He left close to midnight, and I listened to the apartment grow quiet again. Then I walked to the office at the far end of the hall and sat before the long black desk where I had signed agreements that changed industries.

I opened my laptop and logged into the secure server. I clicked on the file for the Sterling & Sons international expansion merger.

The proposed deal would inject capital and reputation into Henry Sterling’s aging litigation firm. For them, it was oxygen and survival, and Henry had likely already begun spending the money in his head.

I sat back and folded my hands. It would be easy to act out of wounded pride alone, but power is never clean and neither is revenge.

What I felt that night was a revelation. Miles’s silence had shown me what my life with that family would be, an endless series of insults reframed as misunderstandings.

If I married him, Beatrice would remain exactly as she was, only closer and more entitled. Once a truth reveals itself, pretending not to see it becomes a form of self-betrayal.

At 6:47 a.m., I sent an email to my head of acquisitions. I told her to pull us from the transaction effective immediately with no external explanation.

By 7:30, Rose was in the conference room on the forty-seventh floor. She had been with me since Kensington Capital was small, and she did not ask why I was canceling the deal.

“Sterling is contained,” she said, sliding a memo toward me. She watched me for a beat and noted that I was canceling a profitable transaction over something material that wasn’t in the room.

I met her gaze, and she reached a point of understanding. She asked if she needed to know the details, and when I said no, she simply accepted it.

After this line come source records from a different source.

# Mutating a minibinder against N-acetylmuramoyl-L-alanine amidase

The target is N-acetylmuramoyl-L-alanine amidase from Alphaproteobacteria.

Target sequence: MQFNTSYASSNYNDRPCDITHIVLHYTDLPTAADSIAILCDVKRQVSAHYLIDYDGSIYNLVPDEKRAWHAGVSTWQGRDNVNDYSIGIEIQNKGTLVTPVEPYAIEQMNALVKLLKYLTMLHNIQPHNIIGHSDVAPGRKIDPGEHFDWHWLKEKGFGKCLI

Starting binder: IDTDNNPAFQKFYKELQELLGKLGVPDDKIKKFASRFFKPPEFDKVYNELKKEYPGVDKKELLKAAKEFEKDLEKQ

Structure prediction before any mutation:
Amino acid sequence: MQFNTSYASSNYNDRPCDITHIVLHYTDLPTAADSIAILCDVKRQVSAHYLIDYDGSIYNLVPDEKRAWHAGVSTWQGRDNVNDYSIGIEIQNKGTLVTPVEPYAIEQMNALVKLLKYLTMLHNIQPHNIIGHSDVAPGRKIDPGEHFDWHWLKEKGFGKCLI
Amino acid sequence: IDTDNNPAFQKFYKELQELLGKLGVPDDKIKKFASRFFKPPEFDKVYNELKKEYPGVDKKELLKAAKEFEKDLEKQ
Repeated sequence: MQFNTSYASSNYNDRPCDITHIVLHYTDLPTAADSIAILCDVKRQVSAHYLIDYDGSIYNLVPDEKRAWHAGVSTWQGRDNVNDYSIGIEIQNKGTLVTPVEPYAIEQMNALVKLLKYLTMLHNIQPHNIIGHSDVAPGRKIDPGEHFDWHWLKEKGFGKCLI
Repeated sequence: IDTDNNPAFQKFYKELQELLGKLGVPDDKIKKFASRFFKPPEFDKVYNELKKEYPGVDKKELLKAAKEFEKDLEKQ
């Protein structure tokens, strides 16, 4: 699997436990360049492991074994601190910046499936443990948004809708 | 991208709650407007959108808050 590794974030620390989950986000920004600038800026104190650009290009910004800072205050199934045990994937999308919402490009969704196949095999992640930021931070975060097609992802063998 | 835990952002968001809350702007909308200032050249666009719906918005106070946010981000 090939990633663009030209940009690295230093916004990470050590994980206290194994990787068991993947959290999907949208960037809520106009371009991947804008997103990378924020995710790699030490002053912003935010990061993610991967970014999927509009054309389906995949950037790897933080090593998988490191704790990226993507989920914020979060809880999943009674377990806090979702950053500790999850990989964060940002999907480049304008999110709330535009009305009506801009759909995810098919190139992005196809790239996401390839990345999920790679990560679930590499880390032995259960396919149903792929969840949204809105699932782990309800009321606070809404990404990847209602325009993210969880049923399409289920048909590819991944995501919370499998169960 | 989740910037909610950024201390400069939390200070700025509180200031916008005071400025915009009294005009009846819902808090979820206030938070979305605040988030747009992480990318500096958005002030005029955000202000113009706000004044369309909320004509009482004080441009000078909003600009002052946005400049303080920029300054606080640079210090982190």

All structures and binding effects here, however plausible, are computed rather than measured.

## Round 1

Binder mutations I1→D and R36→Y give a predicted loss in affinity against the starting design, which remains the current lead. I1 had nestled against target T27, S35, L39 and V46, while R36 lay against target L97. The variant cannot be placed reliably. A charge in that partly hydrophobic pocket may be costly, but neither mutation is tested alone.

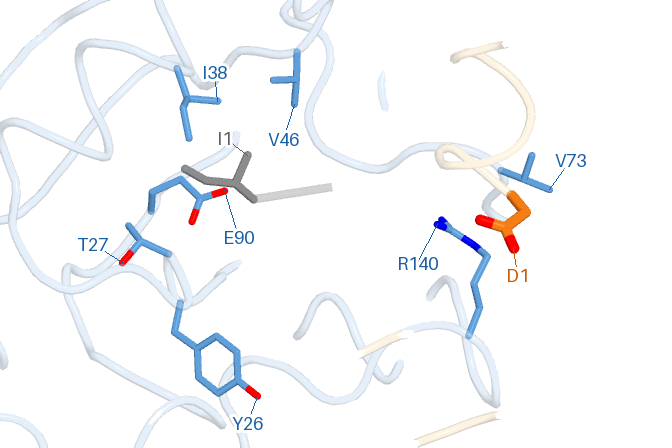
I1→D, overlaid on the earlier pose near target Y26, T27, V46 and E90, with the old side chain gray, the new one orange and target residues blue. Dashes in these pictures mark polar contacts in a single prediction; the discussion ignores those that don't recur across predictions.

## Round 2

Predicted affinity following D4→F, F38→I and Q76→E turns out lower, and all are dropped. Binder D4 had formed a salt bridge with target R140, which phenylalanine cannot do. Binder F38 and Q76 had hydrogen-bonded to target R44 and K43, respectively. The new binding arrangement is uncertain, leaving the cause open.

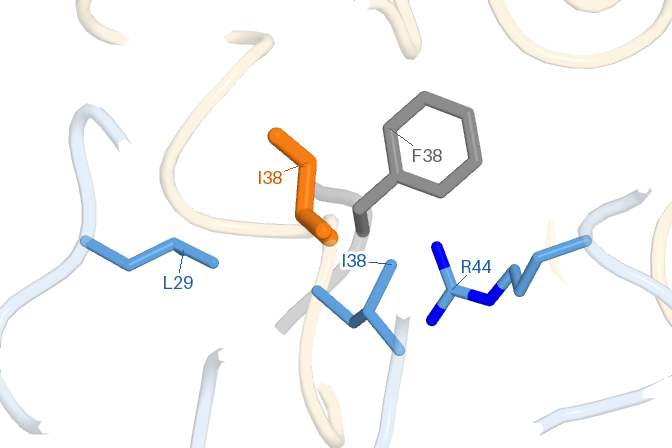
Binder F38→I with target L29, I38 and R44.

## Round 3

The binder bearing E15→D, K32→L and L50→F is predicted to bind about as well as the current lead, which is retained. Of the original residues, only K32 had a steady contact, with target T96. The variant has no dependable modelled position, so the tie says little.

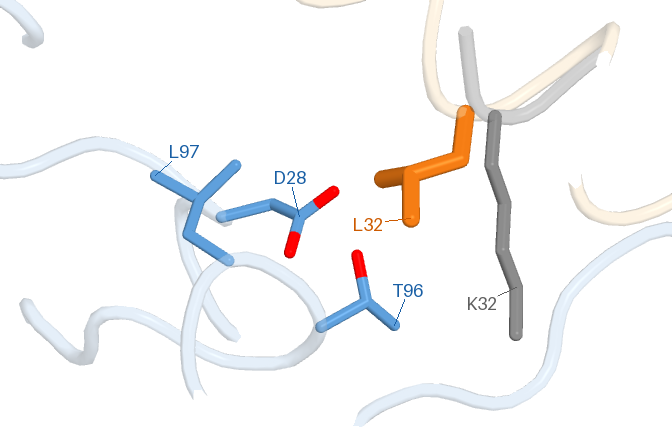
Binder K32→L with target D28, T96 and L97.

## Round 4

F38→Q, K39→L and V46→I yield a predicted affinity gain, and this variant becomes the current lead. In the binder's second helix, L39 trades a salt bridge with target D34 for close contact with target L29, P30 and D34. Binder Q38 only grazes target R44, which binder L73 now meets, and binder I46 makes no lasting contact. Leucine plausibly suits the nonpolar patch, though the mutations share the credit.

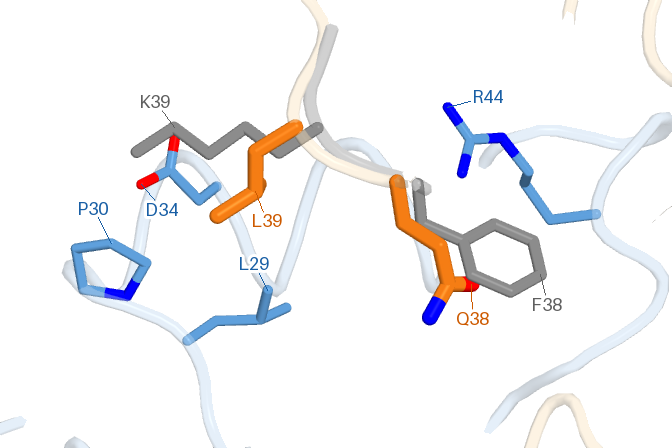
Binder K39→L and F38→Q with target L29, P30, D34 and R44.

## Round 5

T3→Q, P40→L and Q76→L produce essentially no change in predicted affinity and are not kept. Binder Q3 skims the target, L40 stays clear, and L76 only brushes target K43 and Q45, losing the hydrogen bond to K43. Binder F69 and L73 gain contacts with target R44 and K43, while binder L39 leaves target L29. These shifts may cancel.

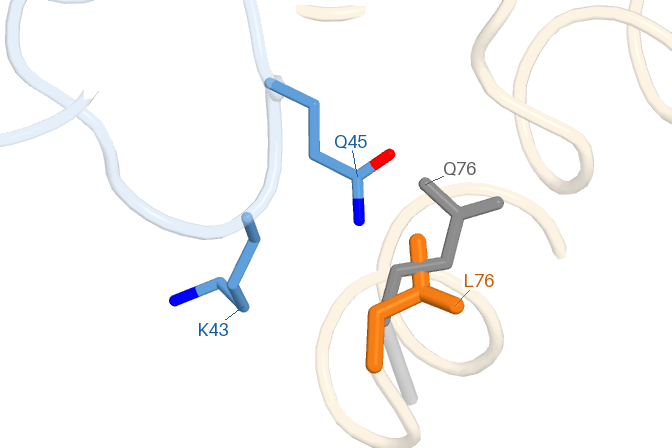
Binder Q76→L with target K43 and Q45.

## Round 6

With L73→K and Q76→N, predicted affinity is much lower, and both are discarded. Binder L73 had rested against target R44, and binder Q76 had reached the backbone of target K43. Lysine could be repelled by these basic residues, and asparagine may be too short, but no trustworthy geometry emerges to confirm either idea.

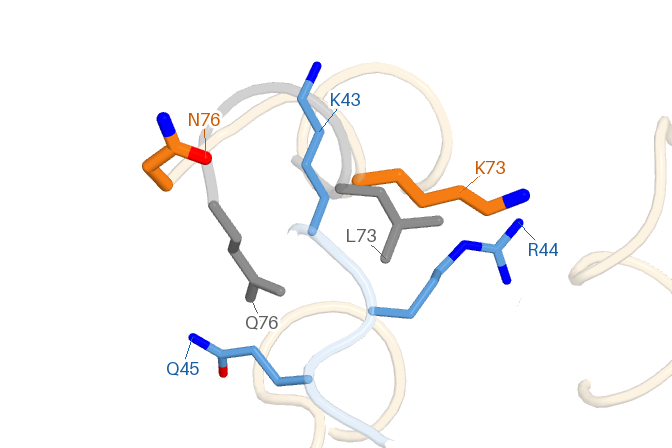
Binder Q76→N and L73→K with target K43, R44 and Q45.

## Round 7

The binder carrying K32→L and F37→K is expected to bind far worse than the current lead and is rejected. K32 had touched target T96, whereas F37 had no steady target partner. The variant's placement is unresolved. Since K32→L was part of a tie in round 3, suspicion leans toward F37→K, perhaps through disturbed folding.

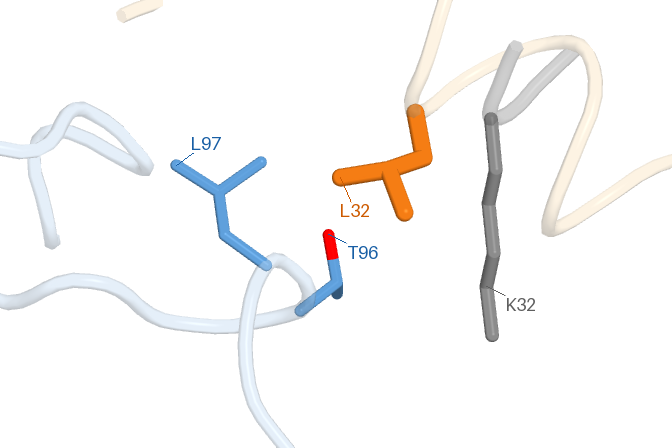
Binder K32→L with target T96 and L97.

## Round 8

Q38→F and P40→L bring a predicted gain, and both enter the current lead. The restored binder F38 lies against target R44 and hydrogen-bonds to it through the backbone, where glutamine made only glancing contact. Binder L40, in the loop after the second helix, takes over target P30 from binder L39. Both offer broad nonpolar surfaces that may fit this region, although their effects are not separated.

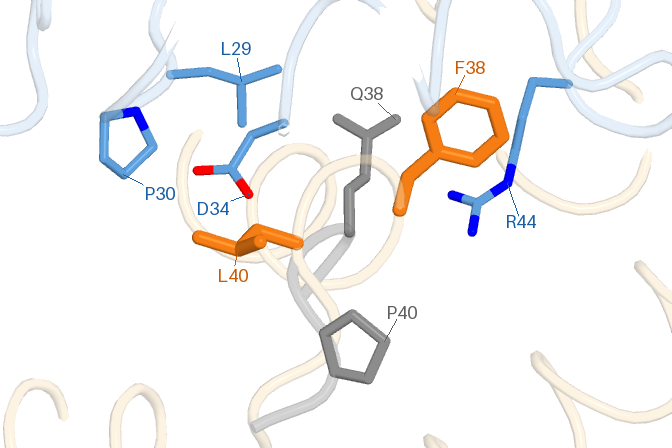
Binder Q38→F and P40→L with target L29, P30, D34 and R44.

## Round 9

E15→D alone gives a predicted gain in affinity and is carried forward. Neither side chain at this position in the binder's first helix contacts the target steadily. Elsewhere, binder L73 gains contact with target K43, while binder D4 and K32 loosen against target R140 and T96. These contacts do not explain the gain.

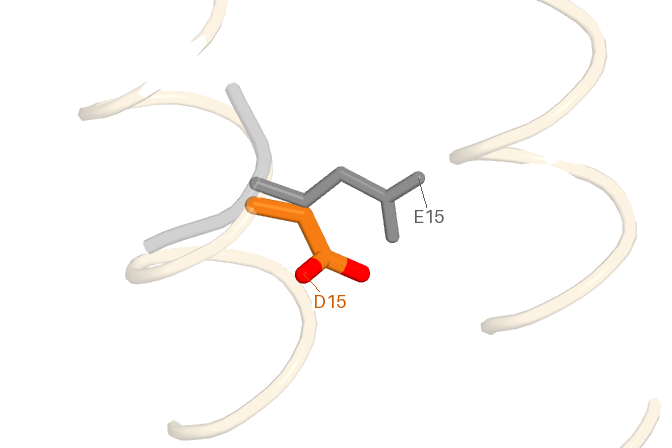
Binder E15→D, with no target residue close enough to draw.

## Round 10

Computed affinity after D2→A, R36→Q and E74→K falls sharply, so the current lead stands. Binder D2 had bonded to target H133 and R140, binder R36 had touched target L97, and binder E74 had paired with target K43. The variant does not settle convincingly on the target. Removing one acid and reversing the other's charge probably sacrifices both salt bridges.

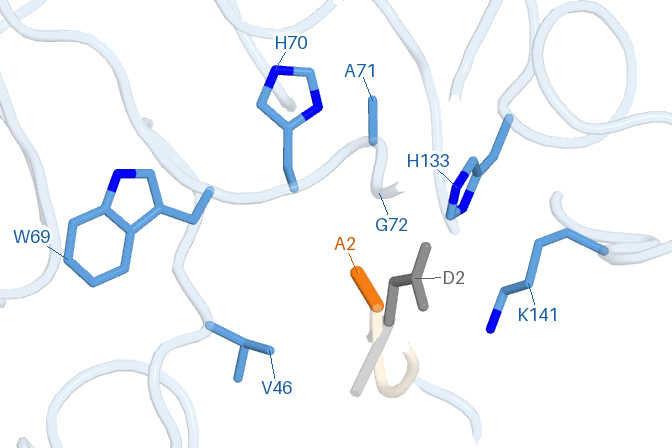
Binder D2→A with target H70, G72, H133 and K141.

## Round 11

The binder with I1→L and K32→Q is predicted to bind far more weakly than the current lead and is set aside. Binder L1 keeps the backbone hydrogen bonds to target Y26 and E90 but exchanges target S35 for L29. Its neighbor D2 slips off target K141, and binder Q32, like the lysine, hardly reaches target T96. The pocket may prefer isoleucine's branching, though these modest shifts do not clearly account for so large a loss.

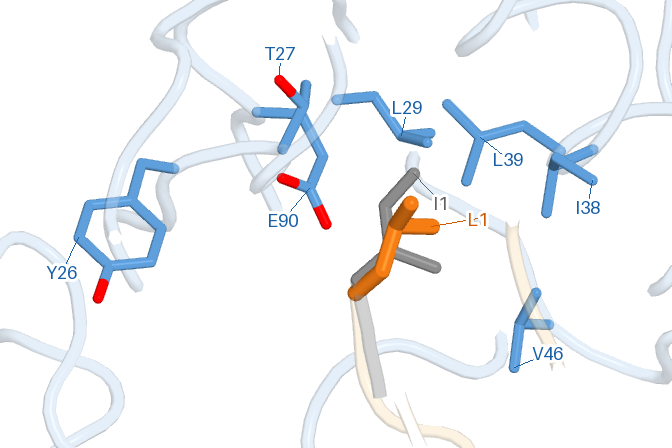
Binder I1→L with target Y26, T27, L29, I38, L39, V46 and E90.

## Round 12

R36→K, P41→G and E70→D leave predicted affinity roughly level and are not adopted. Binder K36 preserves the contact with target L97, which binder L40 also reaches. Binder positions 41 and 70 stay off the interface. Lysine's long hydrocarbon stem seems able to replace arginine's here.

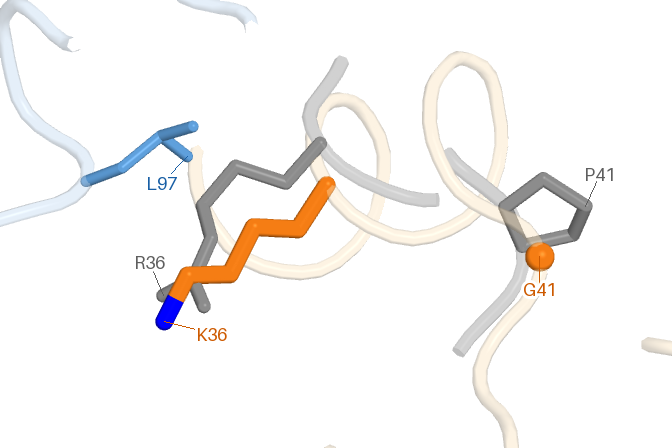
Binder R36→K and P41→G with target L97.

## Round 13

By 9:00, financial reporters were sniffing around a story they couldn’t yet source. By market close, the damage to the Sterling firm had become impossible to spin.

I was in the middle of a meeting when my assistant, Megan, knocked lightly and stepped inside. She told me there was a Miles Sterling in reception who said it was urgent.

When Miles entered my office, he stopped so suddenly I thought he might have walked into the glass. He looked at the skyline and then back at me as if rearranging reality required visual confirmation.

“What is this?” he asked in a whisper. I told him it was my office and invited him to sit down.